LA 125 was the original route of US 165 through LaSalle Parish. Some junctions along the route include signage identifying it as the "historic route" of the highway.

==Route description==
From the southwest, LA 125 begins at an intersection with US 165 just inside Tullos, a small town in northwestern LaSalle Parish. US 165 connects to Alexandria on the south and Monroe on the north. LA 125 briefly proceeds northwest along South Main Street. At Fullerton Road, the highway turns northeast and continues along South Main Street to the town's main junction, an intersection with US 84. US 84 connects to Jena, the parish seat, as well as Winnfield, the parish seat of neighboring Winn Parish.

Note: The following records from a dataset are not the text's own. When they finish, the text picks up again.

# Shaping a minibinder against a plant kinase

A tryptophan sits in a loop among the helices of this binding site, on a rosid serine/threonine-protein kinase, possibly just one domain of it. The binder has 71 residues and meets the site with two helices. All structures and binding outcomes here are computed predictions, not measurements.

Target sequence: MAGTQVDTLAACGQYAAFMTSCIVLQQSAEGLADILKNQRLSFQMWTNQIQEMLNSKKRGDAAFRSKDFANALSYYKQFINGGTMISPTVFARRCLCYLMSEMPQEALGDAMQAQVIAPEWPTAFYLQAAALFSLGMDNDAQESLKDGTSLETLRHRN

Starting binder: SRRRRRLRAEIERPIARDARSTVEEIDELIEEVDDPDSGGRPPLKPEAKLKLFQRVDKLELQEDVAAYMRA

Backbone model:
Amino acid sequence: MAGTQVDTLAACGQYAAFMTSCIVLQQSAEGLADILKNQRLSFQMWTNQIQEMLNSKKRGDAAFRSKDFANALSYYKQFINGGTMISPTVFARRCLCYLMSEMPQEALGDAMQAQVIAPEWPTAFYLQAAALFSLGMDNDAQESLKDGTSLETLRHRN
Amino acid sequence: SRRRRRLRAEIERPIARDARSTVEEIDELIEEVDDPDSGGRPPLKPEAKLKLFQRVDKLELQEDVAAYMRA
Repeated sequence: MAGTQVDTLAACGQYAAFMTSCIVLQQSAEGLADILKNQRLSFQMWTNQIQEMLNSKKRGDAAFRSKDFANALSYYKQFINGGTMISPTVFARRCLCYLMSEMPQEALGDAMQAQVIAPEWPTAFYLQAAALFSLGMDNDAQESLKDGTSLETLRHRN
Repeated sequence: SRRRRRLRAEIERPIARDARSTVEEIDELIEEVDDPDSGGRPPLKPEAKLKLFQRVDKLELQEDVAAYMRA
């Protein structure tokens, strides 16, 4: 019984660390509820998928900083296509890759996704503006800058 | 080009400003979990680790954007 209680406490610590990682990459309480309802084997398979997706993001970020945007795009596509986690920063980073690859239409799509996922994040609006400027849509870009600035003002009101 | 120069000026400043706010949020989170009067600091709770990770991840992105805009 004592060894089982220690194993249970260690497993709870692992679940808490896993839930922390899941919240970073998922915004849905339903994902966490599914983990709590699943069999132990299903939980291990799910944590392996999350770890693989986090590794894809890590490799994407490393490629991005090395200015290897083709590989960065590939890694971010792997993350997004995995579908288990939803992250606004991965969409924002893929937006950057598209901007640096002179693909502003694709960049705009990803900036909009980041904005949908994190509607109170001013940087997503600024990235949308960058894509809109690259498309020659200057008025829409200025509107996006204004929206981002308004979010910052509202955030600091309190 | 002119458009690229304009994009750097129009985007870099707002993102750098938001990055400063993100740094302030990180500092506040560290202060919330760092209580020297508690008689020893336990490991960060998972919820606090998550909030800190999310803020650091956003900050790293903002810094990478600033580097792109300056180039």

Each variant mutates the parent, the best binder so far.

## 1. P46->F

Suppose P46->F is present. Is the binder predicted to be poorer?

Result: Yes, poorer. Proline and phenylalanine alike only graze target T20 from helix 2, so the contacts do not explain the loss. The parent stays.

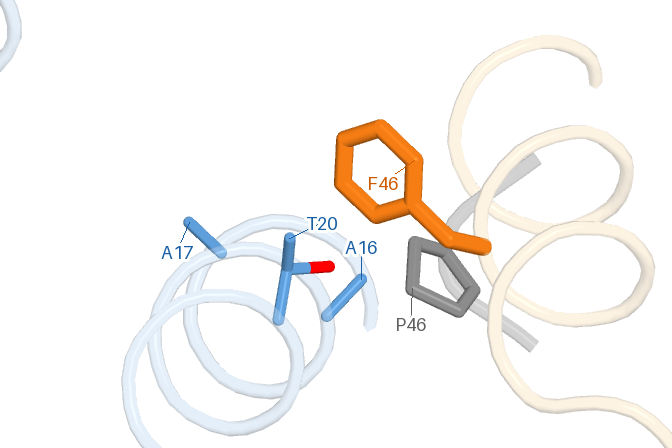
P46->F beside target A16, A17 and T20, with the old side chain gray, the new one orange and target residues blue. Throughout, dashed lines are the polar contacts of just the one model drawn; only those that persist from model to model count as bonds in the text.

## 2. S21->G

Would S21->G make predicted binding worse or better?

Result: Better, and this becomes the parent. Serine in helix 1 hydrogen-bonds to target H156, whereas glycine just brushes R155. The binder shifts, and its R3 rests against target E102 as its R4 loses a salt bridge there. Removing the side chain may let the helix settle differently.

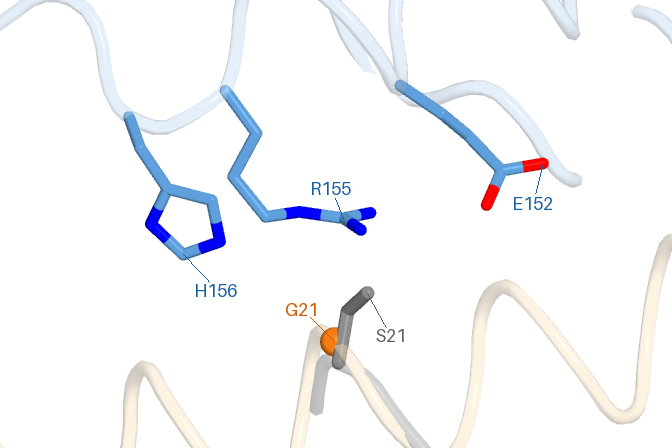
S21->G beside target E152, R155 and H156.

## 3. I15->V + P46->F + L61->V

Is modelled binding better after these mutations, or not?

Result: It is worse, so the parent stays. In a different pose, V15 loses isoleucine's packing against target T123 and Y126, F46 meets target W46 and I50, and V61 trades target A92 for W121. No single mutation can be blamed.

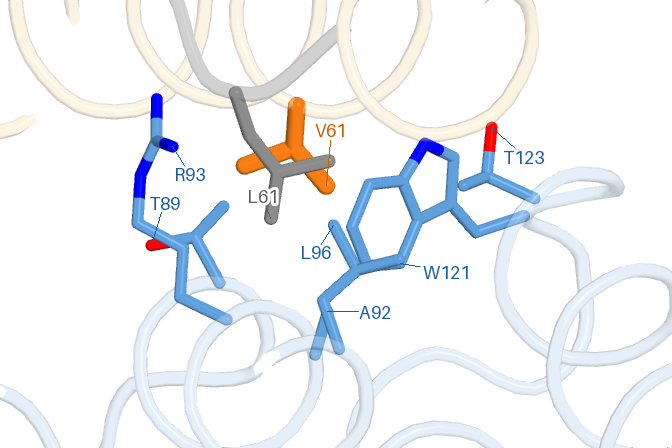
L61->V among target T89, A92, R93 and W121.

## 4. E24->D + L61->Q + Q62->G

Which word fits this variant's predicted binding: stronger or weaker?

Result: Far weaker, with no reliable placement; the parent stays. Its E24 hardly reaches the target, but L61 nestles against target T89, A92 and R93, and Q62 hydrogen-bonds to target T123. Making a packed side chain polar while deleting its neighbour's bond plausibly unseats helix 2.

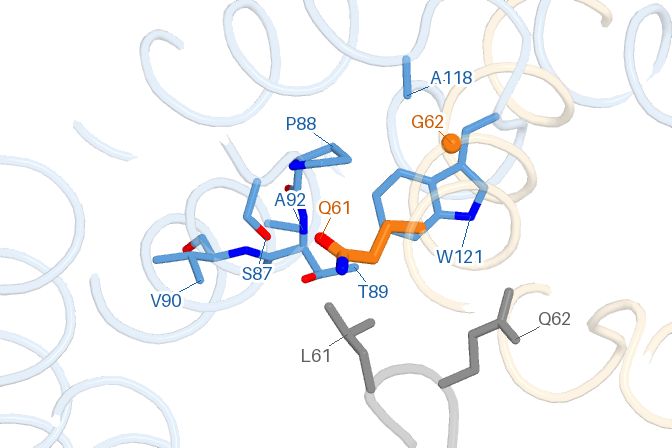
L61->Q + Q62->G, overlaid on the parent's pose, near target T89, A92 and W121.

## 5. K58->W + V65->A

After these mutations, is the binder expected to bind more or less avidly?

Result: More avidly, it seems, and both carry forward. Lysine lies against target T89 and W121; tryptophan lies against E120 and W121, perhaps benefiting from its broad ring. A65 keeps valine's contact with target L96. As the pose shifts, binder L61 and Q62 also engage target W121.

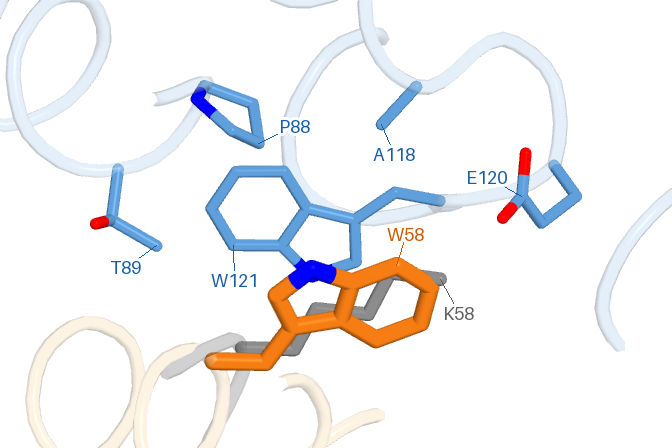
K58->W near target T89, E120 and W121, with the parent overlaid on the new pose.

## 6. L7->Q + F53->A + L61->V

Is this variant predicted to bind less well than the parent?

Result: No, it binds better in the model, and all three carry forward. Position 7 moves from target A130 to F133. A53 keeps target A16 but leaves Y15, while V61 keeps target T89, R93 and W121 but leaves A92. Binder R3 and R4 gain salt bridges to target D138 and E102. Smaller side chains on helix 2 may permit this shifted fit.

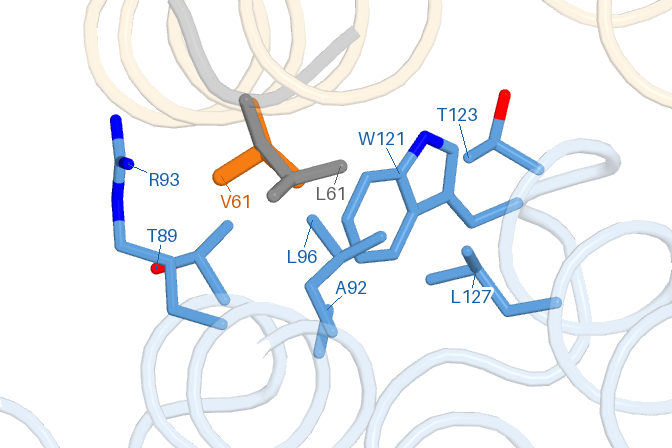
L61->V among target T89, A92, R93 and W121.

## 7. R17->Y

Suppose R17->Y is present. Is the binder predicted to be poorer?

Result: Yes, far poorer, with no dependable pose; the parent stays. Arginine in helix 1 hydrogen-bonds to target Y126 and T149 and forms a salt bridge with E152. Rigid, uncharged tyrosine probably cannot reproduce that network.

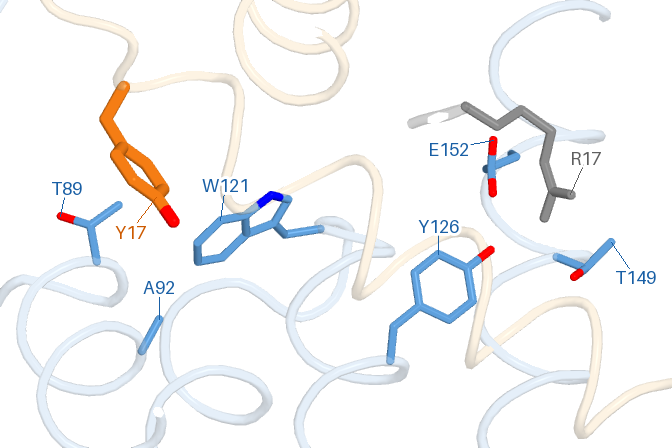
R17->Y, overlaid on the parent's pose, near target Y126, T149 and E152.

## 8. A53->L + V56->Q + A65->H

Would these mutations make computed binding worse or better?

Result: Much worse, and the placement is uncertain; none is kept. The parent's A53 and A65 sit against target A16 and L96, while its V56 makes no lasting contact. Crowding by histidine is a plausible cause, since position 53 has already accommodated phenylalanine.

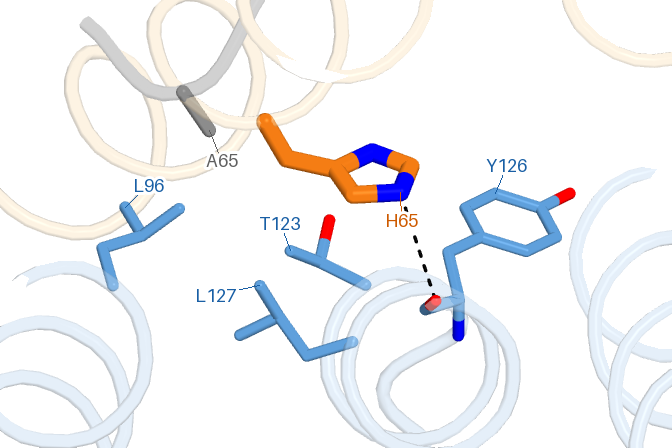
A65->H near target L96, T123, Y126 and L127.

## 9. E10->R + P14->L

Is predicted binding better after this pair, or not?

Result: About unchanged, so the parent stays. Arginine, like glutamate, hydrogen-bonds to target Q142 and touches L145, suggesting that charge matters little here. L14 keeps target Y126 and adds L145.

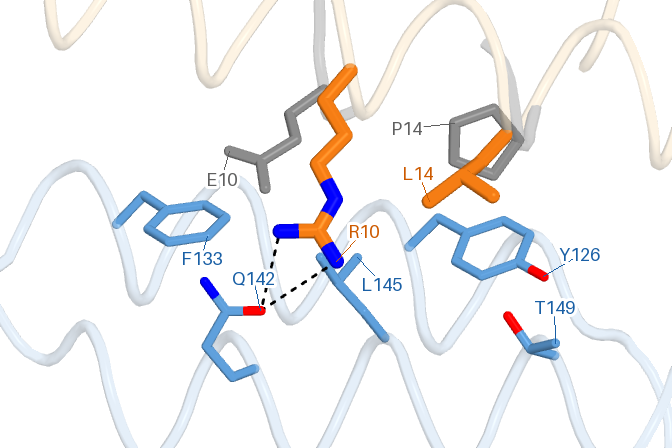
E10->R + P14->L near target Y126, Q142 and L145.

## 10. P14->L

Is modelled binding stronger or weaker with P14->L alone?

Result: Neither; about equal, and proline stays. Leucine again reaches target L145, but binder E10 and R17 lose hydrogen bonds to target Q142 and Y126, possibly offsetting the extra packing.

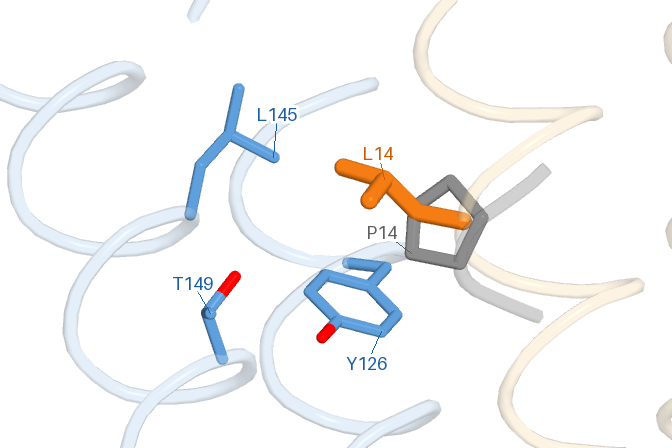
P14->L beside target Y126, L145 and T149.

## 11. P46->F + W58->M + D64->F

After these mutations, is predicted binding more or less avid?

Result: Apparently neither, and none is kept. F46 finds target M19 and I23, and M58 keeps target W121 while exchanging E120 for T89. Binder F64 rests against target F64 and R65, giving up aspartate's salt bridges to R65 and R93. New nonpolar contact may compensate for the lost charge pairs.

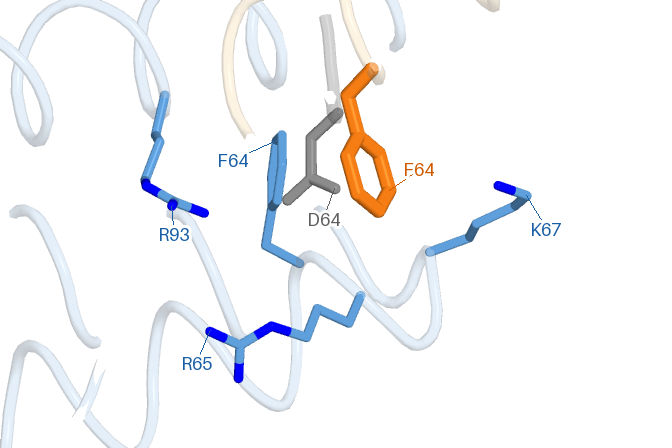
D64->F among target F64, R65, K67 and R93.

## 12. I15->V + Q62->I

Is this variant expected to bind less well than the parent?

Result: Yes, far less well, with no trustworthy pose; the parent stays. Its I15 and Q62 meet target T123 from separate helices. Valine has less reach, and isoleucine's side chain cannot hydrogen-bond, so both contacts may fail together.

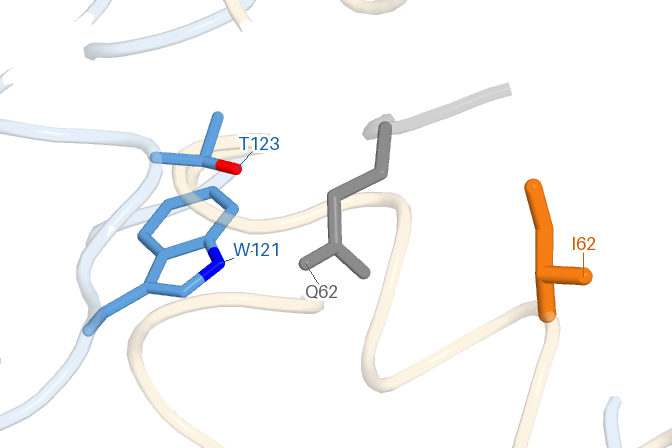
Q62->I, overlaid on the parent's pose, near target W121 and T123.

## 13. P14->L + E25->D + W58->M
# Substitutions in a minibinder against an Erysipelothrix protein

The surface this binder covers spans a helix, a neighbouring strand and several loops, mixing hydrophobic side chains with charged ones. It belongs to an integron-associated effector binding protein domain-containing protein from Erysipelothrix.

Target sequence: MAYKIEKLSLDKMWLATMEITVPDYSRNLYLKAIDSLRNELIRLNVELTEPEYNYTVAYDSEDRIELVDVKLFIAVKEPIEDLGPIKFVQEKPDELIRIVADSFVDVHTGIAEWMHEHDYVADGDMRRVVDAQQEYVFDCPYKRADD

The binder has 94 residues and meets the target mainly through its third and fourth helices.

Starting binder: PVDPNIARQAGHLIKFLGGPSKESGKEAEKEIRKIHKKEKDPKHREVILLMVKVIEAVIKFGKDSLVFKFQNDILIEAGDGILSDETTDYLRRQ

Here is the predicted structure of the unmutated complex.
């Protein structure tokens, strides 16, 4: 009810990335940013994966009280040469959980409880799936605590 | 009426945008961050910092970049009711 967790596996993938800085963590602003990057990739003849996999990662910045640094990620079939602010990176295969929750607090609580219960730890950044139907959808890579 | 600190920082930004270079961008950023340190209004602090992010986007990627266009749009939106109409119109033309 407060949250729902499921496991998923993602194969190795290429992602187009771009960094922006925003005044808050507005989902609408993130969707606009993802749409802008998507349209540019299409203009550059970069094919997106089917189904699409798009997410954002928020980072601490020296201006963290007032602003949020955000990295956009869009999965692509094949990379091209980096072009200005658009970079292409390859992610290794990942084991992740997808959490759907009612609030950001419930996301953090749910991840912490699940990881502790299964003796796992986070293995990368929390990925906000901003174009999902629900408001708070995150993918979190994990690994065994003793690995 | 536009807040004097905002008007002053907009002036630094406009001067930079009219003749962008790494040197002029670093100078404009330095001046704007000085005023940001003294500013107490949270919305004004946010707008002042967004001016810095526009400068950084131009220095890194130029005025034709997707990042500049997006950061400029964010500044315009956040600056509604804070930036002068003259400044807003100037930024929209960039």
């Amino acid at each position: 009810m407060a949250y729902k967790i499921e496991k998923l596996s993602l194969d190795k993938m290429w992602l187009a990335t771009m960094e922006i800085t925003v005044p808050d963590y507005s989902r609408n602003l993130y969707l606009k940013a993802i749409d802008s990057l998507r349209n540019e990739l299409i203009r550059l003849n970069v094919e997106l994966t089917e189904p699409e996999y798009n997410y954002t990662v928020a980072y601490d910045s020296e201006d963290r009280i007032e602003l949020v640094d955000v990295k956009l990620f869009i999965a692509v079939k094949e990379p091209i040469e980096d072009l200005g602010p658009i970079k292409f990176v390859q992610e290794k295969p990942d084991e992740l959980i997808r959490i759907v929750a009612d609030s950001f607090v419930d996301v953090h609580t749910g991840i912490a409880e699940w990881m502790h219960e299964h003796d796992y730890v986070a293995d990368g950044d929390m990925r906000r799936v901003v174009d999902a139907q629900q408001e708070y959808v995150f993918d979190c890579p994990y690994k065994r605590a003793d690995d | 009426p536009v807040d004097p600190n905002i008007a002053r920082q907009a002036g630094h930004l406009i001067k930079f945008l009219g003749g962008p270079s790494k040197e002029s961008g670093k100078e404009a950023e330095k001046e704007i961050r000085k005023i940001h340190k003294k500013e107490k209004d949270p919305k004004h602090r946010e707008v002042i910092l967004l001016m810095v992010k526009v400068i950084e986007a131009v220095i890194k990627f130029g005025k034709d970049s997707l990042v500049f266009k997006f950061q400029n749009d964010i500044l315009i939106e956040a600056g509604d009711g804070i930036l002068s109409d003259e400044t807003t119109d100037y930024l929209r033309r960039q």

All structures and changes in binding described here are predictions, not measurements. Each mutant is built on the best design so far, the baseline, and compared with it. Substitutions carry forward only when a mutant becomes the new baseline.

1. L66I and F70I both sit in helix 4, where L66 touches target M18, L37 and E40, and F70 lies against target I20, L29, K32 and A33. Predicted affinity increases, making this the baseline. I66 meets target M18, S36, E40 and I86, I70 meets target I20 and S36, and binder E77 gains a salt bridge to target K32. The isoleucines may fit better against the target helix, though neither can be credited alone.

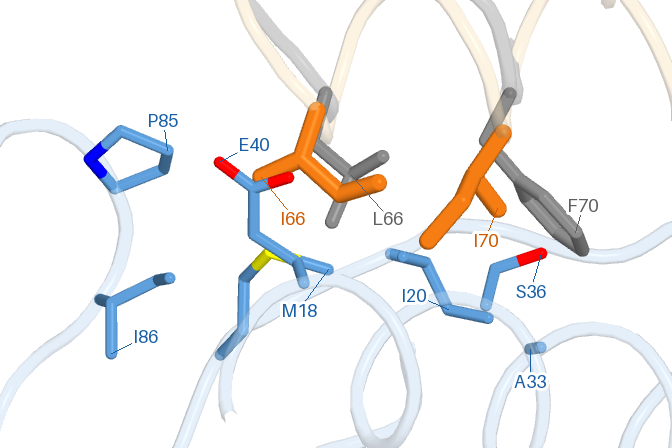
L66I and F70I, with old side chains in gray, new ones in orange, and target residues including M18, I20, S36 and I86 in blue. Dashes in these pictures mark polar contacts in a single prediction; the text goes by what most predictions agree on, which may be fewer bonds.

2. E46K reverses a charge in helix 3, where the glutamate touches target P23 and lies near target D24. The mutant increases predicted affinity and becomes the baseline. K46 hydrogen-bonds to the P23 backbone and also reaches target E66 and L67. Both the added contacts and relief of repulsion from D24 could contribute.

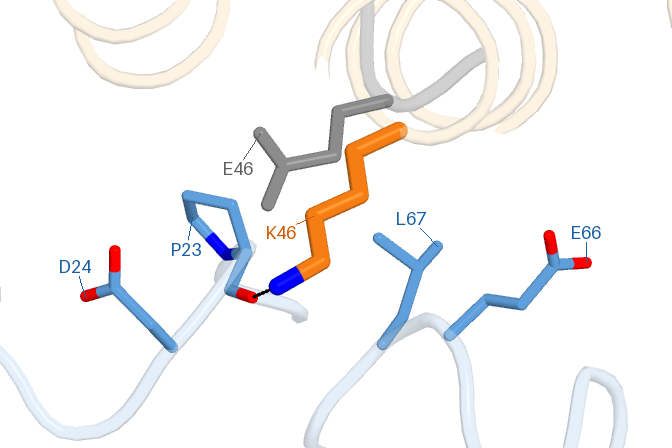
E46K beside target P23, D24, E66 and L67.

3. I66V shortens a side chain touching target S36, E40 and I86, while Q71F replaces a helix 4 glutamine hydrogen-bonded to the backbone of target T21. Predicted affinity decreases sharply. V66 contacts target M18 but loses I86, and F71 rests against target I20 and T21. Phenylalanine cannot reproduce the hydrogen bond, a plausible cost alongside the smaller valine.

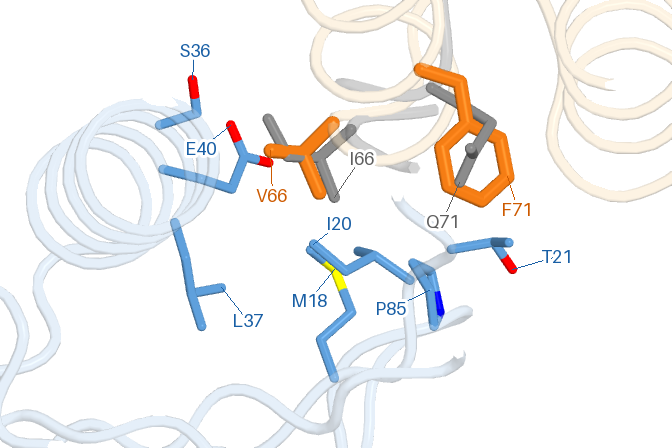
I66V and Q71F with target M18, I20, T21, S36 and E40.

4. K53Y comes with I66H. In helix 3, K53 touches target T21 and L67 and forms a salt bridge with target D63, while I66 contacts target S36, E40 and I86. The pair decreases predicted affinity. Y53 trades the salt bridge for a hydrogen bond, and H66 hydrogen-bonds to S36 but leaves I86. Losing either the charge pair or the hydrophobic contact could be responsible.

LA 125 continues northeast along Main Street, exiting Tullos and intersecting LA 125 Spur, which connects to the parallel US 165. Soon afterward, LA 125 curves to the north briefly before resuming its northeastern course across a bridge over Chickasaw Creek. The highway then approaches and begins to run parallel to the Union Pacific Railroad (UP) tracks into the town of Urania. Here, LA 125 intersects LA 3259 (East Hardtner Drive), the town's connection to US 165. LA 125 turns northwest, briefly continuing the route of LA 3259 across the UPRR tracks before curving northeast onto Tannehill Drive. The highway continues for 1.0 mi through a residential area, at which point it crosses the town limits at Pentecostal Church Road. Shortly afterward, LA 125 passes by a large lumber mill.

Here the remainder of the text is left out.